Het doel van de oprichting van de Wereldhandelsorganisatie is de liberalisering van de handels- en economische betrekkingen van alle lidstaten van deze organisatie. Op dit moment omvat de WTO 153 landen, het hoofdkantoor is gevestigd in Genève en de officiële talen zijn Engels, Frans en Spaans.
De belangrijkste taak van de WTO is het invoeren van een uniform systeem van regels voor handel en handel en economische betrekkingen over de hele wereld. Deze taak is naar het oordeel van de WTO-leden alleen uitvoerbaar als een aantal principes in acht wordt genomen.
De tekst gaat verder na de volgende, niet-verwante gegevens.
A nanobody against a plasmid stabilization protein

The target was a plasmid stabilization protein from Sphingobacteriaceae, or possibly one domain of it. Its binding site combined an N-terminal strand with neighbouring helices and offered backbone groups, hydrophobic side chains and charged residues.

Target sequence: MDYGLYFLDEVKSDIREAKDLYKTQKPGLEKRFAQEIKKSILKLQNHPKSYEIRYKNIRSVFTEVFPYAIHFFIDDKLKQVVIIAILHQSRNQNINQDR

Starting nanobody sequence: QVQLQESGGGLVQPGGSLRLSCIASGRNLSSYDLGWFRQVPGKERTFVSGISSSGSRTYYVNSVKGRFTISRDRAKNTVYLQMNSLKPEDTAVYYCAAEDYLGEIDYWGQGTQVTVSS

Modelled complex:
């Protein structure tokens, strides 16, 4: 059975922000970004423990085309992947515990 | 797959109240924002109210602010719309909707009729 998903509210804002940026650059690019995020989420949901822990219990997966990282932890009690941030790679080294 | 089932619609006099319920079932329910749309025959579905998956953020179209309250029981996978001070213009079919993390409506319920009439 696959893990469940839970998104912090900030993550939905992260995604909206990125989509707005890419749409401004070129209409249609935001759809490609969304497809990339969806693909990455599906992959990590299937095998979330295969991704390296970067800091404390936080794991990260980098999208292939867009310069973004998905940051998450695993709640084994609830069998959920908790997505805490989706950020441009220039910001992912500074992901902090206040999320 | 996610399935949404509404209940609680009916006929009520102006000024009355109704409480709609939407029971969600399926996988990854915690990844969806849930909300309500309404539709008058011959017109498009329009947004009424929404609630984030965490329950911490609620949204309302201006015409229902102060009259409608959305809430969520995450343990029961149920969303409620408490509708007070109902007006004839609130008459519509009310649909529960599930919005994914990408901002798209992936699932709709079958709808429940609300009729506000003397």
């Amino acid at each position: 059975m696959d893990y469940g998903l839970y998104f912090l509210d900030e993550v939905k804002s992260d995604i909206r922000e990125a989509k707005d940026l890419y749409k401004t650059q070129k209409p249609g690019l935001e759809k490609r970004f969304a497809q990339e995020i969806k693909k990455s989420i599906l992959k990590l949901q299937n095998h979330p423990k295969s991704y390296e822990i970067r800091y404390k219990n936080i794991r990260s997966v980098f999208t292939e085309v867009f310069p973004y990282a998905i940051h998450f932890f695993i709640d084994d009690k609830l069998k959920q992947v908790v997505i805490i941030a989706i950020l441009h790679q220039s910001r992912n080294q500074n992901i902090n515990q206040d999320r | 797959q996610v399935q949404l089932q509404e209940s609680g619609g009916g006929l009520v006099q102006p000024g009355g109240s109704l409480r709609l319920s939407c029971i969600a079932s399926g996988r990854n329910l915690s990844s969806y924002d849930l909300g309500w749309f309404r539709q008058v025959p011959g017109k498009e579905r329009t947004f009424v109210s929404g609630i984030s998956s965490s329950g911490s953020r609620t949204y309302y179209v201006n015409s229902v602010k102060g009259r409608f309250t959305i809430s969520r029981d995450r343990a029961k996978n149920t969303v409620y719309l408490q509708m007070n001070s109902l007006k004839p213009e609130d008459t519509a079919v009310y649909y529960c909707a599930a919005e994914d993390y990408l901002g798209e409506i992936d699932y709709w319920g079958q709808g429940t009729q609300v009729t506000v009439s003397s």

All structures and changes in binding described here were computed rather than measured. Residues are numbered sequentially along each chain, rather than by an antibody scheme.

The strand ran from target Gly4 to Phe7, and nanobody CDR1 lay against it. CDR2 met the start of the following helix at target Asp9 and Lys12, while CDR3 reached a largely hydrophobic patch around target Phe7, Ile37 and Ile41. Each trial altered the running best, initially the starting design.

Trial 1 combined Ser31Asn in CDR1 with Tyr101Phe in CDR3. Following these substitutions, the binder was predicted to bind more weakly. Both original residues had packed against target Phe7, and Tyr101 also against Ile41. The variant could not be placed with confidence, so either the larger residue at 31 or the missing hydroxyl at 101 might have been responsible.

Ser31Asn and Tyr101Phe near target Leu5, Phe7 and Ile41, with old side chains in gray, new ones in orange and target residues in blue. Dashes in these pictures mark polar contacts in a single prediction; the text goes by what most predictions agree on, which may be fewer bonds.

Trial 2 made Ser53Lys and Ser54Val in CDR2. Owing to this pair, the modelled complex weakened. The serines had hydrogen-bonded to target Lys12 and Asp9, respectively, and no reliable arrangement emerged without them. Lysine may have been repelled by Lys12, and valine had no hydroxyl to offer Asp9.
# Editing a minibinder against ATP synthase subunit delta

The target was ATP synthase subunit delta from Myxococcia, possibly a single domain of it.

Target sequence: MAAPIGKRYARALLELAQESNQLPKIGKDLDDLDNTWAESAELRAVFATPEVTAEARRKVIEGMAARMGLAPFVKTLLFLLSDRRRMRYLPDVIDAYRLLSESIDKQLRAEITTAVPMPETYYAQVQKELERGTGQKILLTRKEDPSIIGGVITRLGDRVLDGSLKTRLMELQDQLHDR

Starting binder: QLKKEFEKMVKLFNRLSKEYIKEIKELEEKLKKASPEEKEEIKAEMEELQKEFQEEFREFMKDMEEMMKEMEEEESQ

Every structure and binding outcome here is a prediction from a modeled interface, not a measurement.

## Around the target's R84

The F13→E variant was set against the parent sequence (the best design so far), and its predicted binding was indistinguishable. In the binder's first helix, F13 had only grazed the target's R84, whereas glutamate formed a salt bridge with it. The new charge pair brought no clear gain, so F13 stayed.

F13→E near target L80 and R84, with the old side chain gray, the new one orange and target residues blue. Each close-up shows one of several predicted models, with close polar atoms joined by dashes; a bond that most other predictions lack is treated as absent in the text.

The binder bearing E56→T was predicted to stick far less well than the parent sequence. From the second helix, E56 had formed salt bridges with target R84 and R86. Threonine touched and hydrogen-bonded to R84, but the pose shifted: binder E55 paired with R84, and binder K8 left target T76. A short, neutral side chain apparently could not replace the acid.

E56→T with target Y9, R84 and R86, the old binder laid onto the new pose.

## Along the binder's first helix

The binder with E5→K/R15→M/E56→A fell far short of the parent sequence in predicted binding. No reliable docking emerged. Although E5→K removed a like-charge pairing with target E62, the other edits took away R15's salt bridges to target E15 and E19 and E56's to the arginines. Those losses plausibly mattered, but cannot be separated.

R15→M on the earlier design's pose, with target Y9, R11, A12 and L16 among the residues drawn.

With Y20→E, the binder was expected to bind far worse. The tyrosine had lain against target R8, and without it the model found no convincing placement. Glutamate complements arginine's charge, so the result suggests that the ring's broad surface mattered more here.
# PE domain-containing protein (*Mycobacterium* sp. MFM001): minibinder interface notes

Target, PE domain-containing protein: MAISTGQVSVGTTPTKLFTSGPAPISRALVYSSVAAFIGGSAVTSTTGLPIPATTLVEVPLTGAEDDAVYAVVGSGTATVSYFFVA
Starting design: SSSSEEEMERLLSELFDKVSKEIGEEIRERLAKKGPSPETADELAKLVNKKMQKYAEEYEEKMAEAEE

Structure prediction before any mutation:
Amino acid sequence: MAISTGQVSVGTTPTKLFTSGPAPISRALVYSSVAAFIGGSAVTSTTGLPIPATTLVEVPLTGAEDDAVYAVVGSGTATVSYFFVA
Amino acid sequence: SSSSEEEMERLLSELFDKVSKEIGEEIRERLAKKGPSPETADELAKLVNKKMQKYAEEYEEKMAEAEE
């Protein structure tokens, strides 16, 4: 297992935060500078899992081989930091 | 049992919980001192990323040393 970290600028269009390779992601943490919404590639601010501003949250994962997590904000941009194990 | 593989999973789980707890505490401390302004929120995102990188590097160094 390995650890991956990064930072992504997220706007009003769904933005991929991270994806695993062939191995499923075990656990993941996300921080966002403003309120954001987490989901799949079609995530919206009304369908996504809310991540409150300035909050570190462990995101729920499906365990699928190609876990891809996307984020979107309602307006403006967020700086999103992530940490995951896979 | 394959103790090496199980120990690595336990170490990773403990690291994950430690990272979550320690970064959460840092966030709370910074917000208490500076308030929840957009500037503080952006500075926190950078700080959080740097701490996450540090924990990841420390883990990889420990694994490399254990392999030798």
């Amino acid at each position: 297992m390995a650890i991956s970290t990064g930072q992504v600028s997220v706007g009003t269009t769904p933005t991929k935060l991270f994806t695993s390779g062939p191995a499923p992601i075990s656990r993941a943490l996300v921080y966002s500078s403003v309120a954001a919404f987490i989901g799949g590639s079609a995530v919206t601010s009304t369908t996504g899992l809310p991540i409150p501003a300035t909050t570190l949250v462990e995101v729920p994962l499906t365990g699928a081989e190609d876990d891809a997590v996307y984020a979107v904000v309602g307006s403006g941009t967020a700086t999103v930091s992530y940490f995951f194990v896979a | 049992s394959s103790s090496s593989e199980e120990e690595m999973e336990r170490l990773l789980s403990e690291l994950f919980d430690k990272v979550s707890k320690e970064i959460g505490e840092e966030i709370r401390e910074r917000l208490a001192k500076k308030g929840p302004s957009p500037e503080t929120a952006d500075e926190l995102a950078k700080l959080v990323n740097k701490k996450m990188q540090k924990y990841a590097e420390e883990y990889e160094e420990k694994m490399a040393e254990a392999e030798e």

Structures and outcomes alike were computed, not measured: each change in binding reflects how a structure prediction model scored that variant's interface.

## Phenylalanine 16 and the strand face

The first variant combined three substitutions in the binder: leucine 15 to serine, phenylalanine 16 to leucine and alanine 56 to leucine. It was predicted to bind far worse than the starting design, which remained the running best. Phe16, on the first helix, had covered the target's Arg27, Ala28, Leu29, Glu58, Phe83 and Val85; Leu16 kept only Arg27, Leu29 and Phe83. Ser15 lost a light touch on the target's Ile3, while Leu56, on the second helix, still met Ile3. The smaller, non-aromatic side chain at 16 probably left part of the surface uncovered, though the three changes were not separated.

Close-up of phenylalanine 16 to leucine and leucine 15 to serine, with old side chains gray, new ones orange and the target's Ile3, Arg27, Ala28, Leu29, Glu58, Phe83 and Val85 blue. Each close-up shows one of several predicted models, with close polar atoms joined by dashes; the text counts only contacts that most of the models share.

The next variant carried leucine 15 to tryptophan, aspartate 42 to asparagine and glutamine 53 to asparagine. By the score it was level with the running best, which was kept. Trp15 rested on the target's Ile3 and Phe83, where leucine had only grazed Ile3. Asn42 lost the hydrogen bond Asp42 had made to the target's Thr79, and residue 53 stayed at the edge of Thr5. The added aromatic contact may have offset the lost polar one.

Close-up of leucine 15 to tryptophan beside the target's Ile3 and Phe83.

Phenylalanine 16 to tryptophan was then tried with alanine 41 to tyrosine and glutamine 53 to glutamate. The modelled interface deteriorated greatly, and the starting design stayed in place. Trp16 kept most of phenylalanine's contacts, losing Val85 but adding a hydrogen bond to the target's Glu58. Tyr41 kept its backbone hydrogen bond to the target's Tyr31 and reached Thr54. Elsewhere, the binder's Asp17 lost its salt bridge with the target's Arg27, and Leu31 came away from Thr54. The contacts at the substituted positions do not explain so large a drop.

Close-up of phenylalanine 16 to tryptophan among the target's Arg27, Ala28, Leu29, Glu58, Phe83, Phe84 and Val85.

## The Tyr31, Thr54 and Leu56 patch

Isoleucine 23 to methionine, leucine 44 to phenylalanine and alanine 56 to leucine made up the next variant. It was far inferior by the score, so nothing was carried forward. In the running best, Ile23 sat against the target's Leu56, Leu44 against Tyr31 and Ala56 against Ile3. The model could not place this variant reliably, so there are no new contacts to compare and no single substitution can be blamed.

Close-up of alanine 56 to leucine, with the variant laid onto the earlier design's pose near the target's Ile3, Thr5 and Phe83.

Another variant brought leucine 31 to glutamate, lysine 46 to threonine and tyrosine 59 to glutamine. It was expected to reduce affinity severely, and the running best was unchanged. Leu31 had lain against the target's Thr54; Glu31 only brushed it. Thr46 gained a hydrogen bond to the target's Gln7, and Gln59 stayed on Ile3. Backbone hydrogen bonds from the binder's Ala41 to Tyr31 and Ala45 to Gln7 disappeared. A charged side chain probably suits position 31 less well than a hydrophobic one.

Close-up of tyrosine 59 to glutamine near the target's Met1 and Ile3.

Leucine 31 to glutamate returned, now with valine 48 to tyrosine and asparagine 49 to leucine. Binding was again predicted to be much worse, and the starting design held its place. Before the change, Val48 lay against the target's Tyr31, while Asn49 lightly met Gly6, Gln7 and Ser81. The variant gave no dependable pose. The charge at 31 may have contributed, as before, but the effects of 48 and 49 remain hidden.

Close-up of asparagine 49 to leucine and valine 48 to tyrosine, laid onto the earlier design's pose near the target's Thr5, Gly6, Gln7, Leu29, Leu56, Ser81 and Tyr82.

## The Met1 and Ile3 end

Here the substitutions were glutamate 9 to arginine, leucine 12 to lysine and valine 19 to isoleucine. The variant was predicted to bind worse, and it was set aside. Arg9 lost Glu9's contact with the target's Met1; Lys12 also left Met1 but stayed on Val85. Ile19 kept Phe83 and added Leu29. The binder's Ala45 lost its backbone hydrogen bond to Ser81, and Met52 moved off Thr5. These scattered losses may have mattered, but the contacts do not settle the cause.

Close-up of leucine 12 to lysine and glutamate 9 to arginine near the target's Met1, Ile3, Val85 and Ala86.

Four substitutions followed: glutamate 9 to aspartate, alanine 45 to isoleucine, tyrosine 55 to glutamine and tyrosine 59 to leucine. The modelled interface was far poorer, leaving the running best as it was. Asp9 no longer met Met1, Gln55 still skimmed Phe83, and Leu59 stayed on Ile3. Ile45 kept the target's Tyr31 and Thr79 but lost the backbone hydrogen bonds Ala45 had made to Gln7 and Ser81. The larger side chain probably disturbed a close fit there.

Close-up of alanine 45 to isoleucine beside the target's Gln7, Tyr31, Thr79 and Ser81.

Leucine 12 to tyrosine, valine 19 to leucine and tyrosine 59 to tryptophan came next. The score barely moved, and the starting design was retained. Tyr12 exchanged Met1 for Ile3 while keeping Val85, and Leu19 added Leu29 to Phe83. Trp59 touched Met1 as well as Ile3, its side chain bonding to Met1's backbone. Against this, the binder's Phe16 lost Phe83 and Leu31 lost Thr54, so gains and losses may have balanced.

Het eerste principe is gelijkheid. Dit betekent dat elk land dergelijke handelsvoorwaarden voor andere landen moet bieden, wat dit op geen enkele manier zou belemmeren. Als een land een voordeel behaalt in een handelspositie, dan heeft elk ander land het recht om voor zichzelf dezelfde voordelen in de handel op te eisen en heeft het niet het recht om te weigeren.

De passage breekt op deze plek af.